No artigo 4º define-se que a aplicação “é obrigatória, no contexto laboral ou equiparado, escolar e académico, a utilização da aplicação STAYAWAY COVID pelos possuidores de equipamento que a permita”, e explica-se que “o utilizador da aplicação STAYAWAY COVID que tenha um caso confirmado de COVID -19, nos termos definidos pela DGS, deve proceder à inserção na referida aplicação do código de legitimação pseudoaleatório previsto neste sistema, que deve figurar do relatório que contenha o resultado do teste laboratorial de diagnóstico”.

Surpresa com a decisão e o efeito no crescimento dos números

A divulgação das medidas gerou reações imediatas e o SAPO TEK procurou os comentários das várias entidades que já tinham levantado dúvidas em relação à aplicação, e que não demoraram a reagir negativamente quanto a esta nova medida.

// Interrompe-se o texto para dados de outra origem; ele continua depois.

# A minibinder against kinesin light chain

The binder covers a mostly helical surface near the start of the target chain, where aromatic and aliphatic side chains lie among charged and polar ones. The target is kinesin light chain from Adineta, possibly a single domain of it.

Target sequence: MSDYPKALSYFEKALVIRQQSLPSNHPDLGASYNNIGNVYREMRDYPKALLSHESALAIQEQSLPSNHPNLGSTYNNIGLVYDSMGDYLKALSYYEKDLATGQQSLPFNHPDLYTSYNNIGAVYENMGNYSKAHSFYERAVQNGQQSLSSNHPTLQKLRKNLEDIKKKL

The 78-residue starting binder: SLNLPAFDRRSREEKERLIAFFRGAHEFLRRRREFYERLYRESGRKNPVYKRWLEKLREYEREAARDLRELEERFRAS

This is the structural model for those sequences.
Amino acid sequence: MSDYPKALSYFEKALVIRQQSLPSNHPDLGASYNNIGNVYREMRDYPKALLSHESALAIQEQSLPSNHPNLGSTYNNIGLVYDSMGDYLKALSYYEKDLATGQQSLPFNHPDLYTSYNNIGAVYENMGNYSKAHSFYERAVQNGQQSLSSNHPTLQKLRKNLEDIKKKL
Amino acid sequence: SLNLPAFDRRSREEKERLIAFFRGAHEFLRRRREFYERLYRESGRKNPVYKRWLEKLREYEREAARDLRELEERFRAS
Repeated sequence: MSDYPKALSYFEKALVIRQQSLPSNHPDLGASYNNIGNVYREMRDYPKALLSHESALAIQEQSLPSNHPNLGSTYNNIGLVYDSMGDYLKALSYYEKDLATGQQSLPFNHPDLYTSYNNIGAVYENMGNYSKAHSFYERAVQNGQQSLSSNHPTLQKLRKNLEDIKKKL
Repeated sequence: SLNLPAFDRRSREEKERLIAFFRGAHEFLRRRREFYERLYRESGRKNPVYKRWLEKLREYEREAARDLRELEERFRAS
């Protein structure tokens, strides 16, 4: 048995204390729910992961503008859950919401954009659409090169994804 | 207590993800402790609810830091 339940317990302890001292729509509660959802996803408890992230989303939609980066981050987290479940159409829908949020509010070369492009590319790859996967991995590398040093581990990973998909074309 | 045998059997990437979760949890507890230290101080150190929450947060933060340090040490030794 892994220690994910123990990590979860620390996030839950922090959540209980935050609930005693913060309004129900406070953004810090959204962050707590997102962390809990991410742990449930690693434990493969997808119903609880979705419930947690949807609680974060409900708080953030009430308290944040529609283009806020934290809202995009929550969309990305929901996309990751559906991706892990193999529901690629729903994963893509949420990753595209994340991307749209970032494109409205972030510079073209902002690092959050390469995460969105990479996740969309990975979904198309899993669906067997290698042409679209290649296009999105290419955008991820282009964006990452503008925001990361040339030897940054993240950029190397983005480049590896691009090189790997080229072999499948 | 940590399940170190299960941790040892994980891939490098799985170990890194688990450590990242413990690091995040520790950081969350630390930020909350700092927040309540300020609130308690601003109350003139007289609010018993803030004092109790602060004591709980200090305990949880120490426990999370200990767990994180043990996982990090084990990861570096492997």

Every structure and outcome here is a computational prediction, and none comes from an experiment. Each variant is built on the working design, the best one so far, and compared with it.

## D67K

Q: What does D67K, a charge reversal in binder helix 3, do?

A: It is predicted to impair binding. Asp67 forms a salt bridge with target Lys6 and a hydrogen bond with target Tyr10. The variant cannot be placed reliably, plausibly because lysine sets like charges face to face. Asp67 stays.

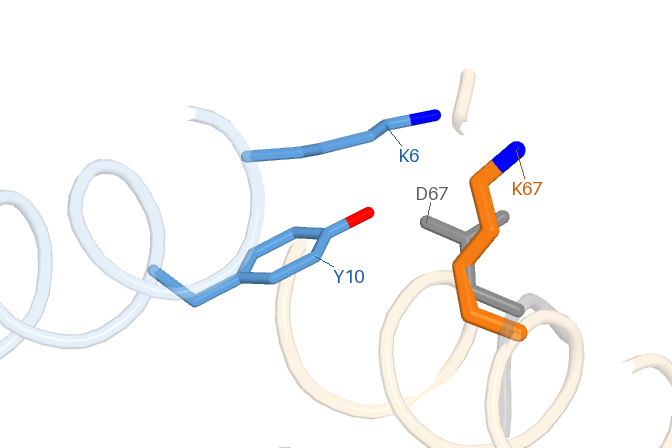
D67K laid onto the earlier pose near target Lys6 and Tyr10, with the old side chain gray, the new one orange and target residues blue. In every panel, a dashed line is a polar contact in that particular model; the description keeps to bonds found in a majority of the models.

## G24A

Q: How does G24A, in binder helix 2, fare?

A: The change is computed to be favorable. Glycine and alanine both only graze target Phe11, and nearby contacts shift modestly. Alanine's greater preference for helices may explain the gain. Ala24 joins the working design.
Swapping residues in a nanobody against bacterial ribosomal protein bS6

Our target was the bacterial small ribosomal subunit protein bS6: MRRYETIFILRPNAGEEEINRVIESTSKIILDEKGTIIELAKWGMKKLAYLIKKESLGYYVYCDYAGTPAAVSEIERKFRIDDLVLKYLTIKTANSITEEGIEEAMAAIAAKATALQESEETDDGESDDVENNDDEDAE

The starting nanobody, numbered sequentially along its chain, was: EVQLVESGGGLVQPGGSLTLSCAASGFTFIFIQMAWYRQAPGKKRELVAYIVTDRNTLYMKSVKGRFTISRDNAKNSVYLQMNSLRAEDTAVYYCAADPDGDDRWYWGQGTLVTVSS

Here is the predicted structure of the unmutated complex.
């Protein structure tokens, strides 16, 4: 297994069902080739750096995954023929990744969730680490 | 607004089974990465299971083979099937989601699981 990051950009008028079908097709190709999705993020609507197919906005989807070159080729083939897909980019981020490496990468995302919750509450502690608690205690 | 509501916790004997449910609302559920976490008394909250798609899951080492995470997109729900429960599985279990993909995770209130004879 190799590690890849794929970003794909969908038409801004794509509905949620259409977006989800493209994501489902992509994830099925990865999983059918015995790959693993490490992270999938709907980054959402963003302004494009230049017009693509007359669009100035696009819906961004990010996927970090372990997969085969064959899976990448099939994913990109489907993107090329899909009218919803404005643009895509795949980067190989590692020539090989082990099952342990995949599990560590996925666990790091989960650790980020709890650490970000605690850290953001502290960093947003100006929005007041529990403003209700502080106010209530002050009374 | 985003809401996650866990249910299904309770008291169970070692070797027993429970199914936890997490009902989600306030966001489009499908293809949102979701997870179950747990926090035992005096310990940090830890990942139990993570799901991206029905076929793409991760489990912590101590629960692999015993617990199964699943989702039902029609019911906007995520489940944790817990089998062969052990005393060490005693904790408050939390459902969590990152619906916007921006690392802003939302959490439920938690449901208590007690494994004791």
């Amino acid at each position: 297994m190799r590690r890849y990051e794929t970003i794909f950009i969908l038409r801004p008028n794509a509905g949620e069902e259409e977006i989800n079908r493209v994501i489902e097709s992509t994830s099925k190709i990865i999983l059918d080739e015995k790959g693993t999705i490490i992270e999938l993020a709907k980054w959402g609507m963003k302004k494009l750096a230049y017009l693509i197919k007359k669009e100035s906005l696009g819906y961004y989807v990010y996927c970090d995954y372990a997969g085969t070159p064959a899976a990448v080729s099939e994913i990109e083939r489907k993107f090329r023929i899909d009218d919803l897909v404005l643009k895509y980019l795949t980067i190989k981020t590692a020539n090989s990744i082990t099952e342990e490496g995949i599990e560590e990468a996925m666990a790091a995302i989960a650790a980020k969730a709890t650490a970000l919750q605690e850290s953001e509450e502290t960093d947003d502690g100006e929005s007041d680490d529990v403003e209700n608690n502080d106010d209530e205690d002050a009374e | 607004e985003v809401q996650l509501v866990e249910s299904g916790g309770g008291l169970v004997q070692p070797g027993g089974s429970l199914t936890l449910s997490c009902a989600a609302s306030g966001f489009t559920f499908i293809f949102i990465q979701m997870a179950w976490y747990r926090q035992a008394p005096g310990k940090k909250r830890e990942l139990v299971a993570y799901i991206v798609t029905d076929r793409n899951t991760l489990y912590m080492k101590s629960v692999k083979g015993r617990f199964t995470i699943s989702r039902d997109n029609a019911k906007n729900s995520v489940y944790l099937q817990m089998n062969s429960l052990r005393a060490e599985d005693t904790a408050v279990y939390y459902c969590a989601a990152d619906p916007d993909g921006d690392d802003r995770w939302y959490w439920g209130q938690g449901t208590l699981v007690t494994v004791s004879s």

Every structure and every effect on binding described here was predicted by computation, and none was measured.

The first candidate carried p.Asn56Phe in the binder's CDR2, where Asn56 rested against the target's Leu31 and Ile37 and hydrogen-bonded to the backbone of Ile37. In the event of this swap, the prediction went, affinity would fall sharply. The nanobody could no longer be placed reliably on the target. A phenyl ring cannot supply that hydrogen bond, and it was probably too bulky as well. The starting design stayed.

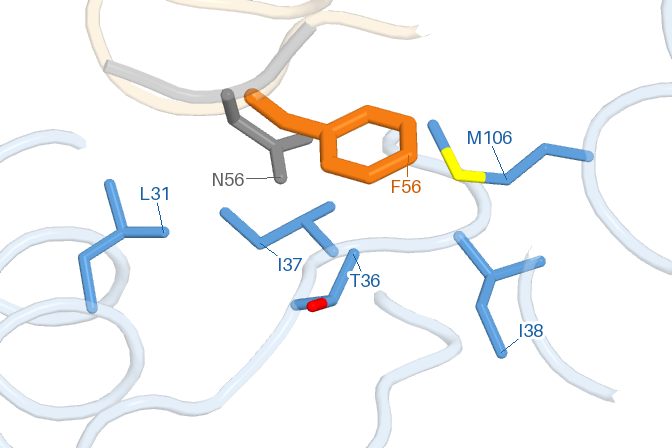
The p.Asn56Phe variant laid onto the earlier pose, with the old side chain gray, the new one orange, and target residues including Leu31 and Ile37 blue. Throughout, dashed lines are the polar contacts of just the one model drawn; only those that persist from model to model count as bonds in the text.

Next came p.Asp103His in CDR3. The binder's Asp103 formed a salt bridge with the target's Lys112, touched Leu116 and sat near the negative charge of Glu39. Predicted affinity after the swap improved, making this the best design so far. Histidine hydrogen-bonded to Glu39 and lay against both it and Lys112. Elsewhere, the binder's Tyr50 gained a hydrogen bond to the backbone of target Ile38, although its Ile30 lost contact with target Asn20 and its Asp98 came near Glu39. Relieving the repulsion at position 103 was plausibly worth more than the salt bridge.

Ainda ontem fonte do INESC TEC, a entidade responsável pelo desenvolvimento da aplicação, admitiu ao ECO que foi apanhada de surpresa com a proposta. Já hoje no programa da TSF dedicado ao tema, Rui Oliveira, administrador do INESC TEC, referiu que não tinha conhecimento desta iniciativa do Governo, e realçou que desde o início a aplicação tem na sua base a premissa de ser de utilização voluntária, na instalação, utilização e partilha dos códigos, o que está definido nos termos de utilização.

Segundo os números de hoje, a app já foi descarregada 1.683.042 vezes, e desde ontem o número cresceu significativamente com quase 180 mil novas instalações.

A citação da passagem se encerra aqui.